24 julho, 2014
Giovanni Battista Tiepolo (1696-1770), Raquel sentada sobre os ídolos
“Labão fora tosquiar o seu rebanho e Raquel roubou os ídolos domésticos que pertenciam a seu pai” (Gn 31, 19)
♣
Parece que o furto não é pecado mortal:
1. Com
efeito, se diz no livro dos Provérbios: “Não é grande falta, se alguém
comete furto” (6,30). Ora, todo pecado mortal é grande falta. Logo, o
furto não é pecado mortal.
2. Além
disso, ao pecado mortal se deve a pena de morte. Ora, pelo furto, a Lei
não inflige a pena capital, mas apenas a pena de dano, como se lê no
livro do Êxodo: “Se alguém furtar um boi ou uma ovelha, restituirá cinco
bois por um boi, e quatro ovelhas por uma ovelha” (22,1). Logo, o furto
não é pecado mortal.
3. Ademais,
pode-se furtar tanto coisas pequenas como grandes.
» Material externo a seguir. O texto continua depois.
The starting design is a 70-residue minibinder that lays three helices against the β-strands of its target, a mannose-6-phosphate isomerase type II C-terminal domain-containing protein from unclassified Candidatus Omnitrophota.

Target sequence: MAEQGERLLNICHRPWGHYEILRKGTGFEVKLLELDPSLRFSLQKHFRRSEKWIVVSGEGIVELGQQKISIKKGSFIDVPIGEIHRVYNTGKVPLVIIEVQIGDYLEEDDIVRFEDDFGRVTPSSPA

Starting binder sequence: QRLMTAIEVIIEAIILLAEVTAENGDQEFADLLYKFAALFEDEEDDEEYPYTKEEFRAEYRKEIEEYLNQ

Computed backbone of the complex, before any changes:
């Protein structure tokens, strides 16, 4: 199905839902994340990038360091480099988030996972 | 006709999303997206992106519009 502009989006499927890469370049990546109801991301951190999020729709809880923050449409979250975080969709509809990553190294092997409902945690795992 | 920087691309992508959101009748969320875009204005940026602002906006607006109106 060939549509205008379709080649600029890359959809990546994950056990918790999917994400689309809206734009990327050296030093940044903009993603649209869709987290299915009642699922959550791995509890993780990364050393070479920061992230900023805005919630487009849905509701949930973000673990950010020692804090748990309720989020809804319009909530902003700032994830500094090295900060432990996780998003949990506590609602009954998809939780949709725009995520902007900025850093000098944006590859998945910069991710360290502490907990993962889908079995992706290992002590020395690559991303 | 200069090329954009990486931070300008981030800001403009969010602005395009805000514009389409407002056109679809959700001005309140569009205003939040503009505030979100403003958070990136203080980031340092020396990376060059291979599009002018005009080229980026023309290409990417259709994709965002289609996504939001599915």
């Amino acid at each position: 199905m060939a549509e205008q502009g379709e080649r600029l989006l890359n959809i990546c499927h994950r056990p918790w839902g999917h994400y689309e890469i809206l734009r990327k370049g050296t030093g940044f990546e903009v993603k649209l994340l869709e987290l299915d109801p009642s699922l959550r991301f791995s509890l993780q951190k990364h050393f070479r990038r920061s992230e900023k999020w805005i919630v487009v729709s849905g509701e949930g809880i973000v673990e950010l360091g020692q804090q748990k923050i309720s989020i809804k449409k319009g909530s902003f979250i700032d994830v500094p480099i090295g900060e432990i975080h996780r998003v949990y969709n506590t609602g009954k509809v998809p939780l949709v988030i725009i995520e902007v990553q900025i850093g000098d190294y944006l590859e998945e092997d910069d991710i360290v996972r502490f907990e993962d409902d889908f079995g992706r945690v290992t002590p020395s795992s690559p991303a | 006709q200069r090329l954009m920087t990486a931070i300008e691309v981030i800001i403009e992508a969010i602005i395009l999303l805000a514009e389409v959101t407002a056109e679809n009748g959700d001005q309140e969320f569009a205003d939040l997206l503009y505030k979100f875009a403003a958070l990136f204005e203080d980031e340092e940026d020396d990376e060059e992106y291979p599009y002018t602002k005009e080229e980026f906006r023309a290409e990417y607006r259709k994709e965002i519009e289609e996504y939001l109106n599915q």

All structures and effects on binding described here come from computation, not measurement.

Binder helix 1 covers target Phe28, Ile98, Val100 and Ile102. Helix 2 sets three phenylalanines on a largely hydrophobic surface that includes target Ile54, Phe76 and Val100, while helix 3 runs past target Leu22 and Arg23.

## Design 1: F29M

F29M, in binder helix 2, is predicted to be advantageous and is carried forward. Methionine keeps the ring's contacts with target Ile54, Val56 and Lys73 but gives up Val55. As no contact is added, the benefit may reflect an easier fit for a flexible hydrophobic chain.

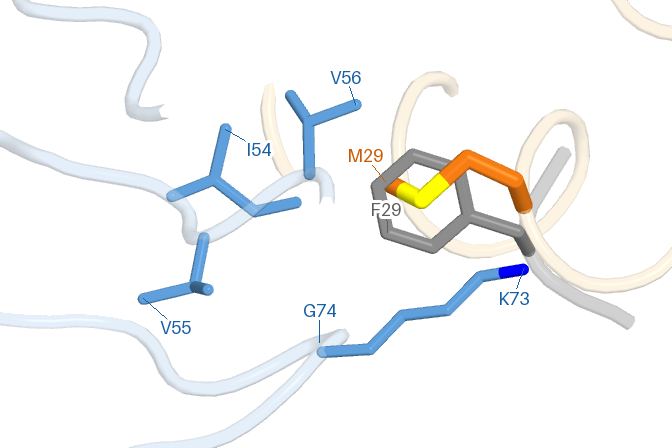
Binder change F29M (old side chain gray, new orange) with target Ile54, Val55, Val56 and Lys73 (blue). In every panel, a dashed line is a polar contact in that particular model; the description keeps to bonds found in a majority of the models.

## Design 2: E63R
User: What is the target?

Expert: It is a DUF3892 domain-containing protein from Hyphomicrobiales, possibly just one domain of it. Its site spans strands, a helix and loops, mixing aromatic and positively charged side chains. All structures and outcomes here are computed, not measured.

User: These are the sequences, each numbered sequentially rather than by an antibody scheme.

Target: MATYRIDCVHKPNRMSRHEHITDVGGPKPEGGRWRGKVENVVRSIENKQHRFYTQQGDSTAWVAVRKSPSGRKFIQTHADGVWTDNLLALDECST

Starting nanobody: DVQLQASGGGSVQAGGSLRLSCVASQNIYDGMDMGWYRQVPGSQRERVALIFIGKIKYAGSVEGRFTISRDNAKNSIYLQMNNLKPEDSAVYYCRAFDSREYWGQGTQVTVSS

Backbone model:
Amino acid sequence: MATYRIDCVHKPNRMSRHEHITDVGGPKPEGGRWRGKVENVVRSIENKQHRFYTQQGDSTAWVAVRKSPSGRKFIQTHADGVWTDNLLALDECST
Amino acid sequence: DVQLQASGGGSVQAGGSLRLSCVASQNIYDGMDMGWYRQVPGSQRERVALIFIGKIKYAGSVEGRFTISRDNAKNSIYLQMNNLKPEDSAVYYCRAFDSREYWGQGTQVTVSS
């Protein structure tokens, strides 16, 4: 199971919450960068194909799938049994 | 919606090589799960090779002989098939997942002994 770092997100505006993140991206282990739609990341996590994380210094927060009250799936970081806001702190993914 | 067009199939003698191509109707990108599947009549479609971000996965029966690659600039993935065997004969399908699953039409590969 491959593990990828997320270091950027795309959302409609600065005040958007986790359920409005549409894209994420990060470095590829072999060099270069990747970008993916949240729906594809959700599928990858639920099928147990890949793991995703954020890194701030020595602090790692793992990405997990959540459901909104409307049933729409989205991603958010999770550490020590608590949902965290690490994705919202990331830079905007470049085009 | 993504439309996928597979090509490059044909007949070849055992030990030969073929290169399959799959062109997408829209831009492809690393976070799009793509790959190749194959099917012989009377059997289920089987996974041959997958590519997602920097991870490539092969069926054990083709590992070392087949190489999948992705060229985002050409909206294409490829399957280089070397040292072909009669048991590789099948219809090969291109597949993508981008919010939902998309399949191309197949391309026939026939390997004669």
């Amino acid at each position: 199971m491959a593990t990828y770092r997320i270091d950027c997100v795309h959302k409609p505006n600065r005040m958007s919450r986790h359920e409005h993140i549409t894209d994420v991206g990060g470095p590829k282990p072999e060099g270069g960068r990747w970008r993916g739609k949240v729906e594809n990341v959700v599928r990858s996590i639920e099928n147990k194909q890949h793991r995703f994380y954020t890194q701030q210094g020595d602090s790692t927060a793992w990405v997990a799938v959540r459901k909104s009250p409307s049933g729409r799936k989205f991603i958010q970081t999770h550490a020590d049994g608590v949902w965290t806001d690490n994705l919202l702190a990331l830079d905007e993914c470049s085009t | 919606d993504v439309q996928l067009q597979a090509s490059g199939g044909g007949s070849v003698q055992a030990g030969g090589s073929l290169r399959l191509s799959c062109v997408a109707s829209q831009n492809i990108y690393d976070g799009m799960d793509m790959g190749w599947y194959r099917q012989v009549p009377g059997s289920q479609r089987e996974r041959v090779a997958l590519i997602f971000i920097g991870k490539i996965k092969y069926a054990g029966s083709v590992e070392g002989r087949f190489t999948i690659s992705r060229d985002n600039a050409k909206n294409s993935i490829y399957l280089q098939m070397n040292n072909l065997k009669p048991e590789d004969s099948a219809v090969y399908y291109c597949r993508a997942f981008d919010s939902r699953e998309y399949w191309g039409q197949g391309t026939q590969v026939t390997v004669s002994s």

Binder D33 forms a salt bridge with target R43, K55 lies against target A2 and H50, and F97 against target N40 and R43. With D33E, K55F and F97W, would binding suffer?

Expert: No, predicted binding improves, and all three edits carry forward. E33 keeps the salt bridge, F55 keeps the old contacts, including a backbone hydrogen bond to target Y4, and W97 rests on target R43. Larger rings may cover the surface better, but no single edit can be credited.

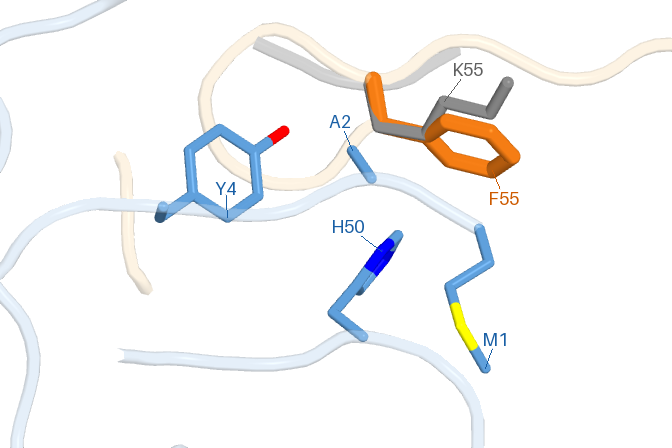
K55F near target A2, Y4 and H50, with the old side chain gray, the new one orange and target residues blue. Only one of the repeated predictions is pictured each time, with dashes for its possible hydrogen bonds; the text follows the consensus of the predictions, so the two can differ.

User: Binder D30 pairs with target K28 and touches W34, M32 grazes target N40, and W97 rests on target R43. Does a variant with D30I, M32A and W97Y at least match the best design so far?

Ora, parece absurdo
que alguém seja punido de morte eterna por ter furtado uma pequena
coisa, uma agulha ou uma pena, por exemplo. Logo, o furto não é pecado
mortal.
EM SENTIDO CONTRÁRIO,
ninguém é condenado pelo julgamento divino, a não ser por pecado
mortal. Ora, é condenado quem furta, de acordo com o livro de Zacarias:
“Esta é a maldição que vai se estender por toda a terra, pois como está
escrito, todo ladrão será condenado” (5, 3). Logo, o furto é pecado
mortal.
Como
já ficou explicado, é pecado mortal o que vai contra a caridade, pois
ela é a vida espiritual da alma. Ora, a caridade consiste principalmente
no amor de Deus e, secundariamente, no amor do próximo, levando-nos a
lhe querer e fazer o bem. Ora, pelo furto o homem causa dano ao próximo
em seus bens, e se, a cada passo, os homens roubassem uns aos outros,
pereceria a sociedade humana. Logo, o furto é pecado mortal, pois se
opõe à caridade.
Quanto às objeções iniciais, portanto, deve-se dizer que:
1. Por duas
razões se diz que o furto não é uma grande falta. Primeiro, por causa da
necessidade que leva a furtar, e que diminui ou suprime totalmente a
falta, como se verá no artigo seguinte. Por isso, o texto citado ajunta:
“Com efeito, furta para saciar a sua fome”. Em segundo lugar, em
comparação com o adultério, que é punido de morte. Por isso, se diz a
seguir: “Uma vez preso, o ladrão restituirá sete vezes o valor do que
roubou, mas o adúltero perderá a sua vida”.
2. As penas
da vida presente são mais medicinais do que retributivas. A retribuição
está reservada ao julgamento divino, que se aplicará, segundo a verdade,
aos pecadores. Por isso, no julgamento da vida presente, não se inflige
a pena de morte por qualquer pecado mortal, mas somente por aqueles que
causam dano irreparável ou comportam uma horrível deformidade. Assim,
pelo furto, que não causa dano irreparável, o julgamento presente não
aplica a pena de morte, a não ser que o furto seja acompanhado de
circunstância particularmente agravante, como no sacrilégio, que é o
furto de coisa sagrada; ou no peculato, que é o desvio do bem comum;
como Agostinho explica no comentário ao Evangelho de João; ou no
sequestro ou rapto de um homem, o qual é punido de morte, como se vê no
livro do Êxodo (21, 16).
3. O que é
mínimo pode ser tido por nada. Assim, nos pequenos furtos não se
considera que haja verdadeiro dano; e quem rouba coisa de pouco valor
pode presumir que não age contra a vontade do proprietário. Portanto,
quem se apodera furtivamente dessas coisas mínimas, pode ser escusado de
pecado mortal. Mas se há intenção de furtar e de causar dano ao
próximo, poderá haver pecado mortal, mesmo em coisas mínimas, como se dá
com o simples pensamento, quando há consentimento.